=== Begin Enclosure ===
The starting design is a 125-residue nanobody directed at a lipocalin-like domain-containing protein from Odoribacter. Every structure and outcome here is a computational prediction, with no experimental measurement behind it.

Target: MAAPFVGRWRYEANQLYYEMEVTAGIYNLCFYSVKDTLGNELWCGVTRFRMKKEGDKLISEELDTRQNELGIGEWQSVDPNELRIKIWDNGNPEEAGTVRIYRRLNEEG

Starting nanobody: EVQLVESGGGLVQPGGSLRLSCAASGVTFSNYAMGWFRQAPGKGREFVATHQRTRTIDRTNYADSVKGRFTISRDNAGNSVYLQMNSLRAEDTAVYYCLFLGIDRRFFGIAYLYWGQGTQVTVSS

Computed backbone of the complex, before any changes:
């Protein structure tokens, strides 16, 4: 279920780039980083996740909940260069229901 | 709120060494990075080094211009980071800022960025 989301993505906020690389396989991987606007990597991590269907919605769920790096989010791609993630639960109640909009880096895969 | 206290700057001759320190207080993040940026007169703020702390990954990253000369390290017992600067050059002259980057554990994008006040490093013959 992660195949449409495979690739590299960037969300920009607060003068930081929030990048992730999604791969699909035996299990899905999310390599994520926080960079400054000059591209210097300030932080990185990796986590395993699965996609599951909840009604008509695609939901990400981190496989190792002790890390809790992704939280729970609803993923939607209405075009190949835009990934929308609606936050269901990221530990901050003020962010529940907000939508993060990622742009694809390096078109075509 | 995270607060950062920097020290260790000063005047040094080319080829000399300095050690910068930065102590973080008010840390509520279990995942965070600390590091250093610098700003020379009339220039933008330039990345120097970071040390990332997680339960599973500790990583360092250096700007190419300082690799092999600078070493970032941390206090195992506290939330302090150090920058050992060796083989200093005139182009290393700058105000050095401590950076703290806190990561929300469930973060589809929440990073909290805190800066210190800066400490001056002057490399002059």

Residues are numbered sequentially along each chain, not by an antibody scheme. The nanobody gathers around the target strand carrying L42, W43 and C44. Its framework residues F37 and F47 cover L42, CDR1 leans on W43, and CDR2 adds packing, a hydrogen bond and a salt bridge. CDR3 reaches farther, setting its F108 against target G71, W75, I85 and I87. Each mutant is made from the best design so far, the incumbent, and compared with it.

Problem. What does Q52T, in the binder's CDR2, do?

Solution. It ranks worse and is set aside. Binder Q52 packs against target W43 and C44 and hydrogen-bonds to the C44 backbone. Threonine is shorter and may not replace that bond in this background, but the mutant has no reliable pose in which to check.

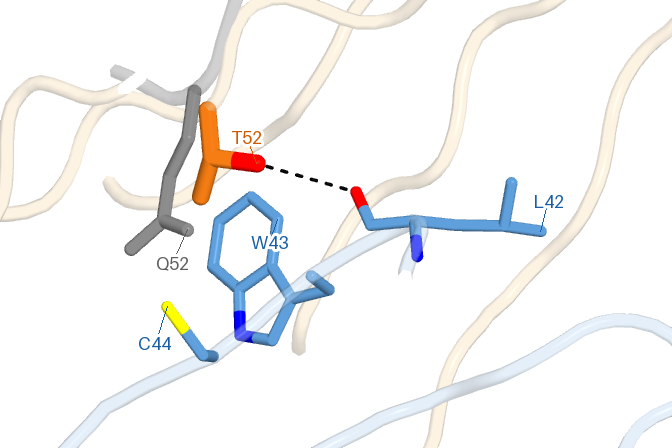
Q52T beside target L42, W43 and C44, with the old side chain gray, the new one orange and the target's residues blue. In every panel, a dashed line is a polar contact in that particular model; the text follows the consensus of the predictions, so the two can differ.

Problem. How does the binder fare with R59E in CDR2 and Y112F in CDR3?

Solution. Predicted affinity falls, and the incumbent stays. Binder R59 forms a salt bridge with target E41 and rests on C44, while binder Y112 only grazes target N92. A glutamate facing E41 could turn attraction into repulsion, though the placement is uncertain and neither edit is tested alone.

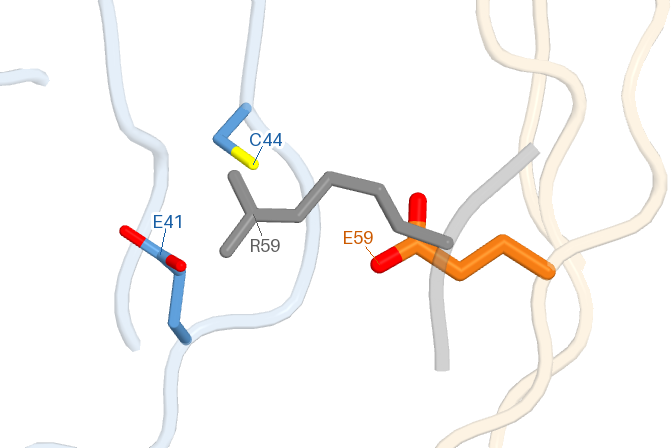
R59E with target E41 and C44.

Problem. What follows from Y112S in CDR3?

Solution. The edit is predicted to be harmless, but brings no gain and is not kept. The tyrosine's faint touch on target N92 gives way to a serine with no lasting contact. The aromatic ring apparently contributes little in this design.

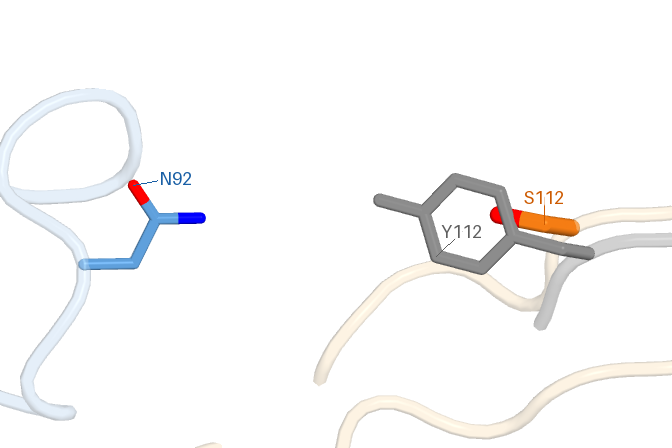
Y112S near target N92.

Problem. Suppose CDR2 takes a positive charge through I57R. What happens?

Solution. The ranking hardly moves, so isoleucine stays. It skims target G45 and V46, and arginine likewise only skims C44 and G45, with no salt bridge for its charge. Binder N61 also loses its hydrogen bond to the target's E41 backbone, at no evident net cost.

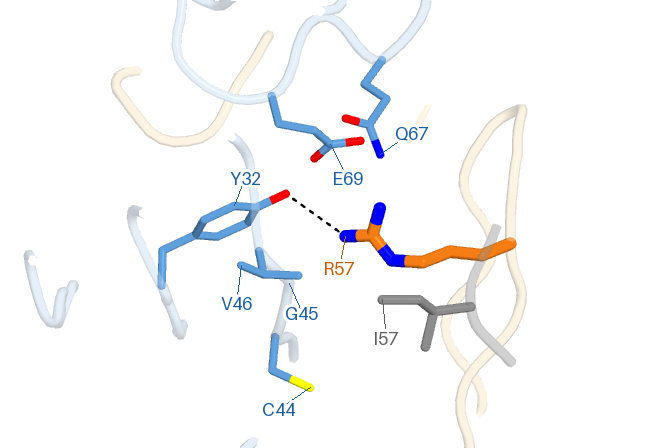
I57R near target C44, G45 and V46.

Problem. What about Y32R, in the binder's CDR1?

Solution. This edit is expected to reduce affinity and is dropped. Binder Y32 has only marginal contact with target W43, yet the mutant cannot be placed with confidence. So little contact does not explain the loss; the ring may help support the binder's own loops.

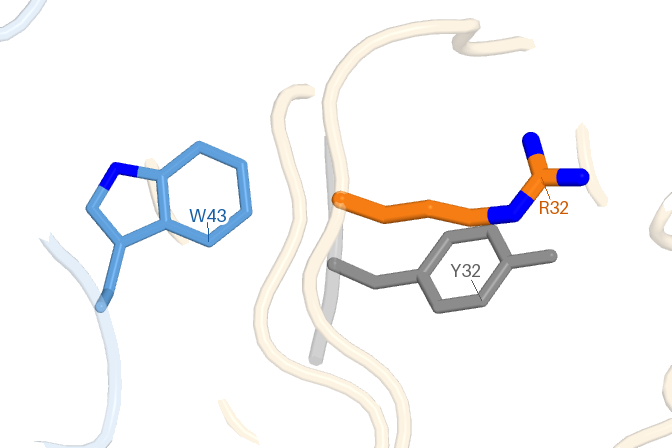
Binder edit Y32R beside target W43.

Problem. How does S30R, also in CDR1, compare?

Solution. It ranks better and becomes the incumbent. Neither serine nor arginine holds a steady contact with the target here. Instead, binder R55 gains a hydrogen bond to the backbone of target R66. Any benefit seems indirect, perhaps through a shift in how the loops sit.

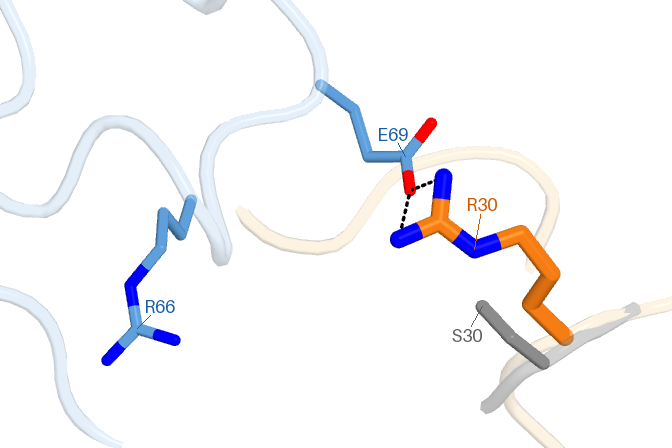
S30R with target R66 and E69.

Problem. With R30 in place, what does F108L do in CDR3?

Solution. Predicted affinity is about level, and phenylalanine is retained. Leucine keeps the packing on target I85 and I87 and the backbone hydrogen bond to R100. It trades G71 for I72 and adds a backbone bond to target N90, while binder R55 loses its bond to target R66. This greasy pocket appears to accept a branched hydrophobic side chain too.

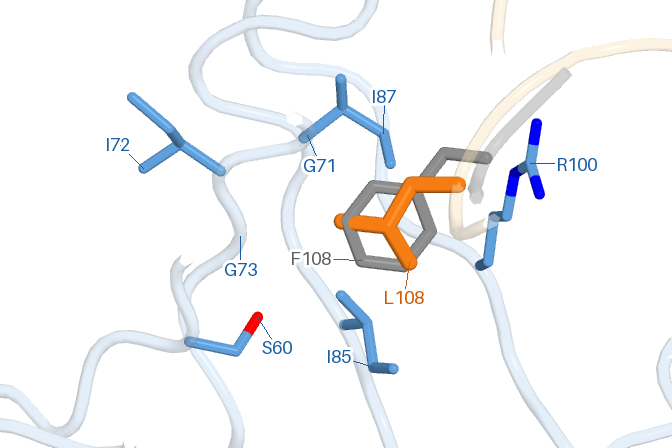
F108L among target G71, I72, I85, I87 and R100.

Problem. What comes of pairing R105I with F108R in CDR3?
=== End Enclosure ===
Required work:
Please retype only the lines from the line that holds "Problem. What about" through the end of the records, exactly as they stand, and drop every picture.

Response for this exercise:
Problem. What about Y32R, in the binder's CDR1?

Solution. This edit is expected to reduce affinity and is dropped. Binder Y32 has only marginal contact with target W43, yet the mutant cannot be placed with confidence. So little contact does not explain the loss; the ring may help support the binder's own loops.

Binder edit Y32R beside target W43.

Problem. How does S30R, also in CDR1, compare?

Solution. It ranks better and becomes the incumbent. Neither serine nor arginine holds a steady contact with the target here. Instead, binder R55 gains a hydrogen bond to the backbone of target R66. Any benefit seems indirect, perhaps through a shift in how the loops sit.

S30R with target R66 and E69.

Problem. With R30 in place, what does F108L do in CDR3?

Solution. Predicted affinity is about level, and phenylalanine is retained. Leucine keeps the packing on target I85 and I87 and the backbone hydrogen bond to R100. It trades G71 for I72 and adds a backbone bond to target N90, while binder R55 loses its bond to target R66. This greasy pocket appears to accept a branched hydrophobic side chain too.

F108L among target G71, I72, I85, I87 and R100.

Problem. What comes of pairing R105I with F108R in CDR3?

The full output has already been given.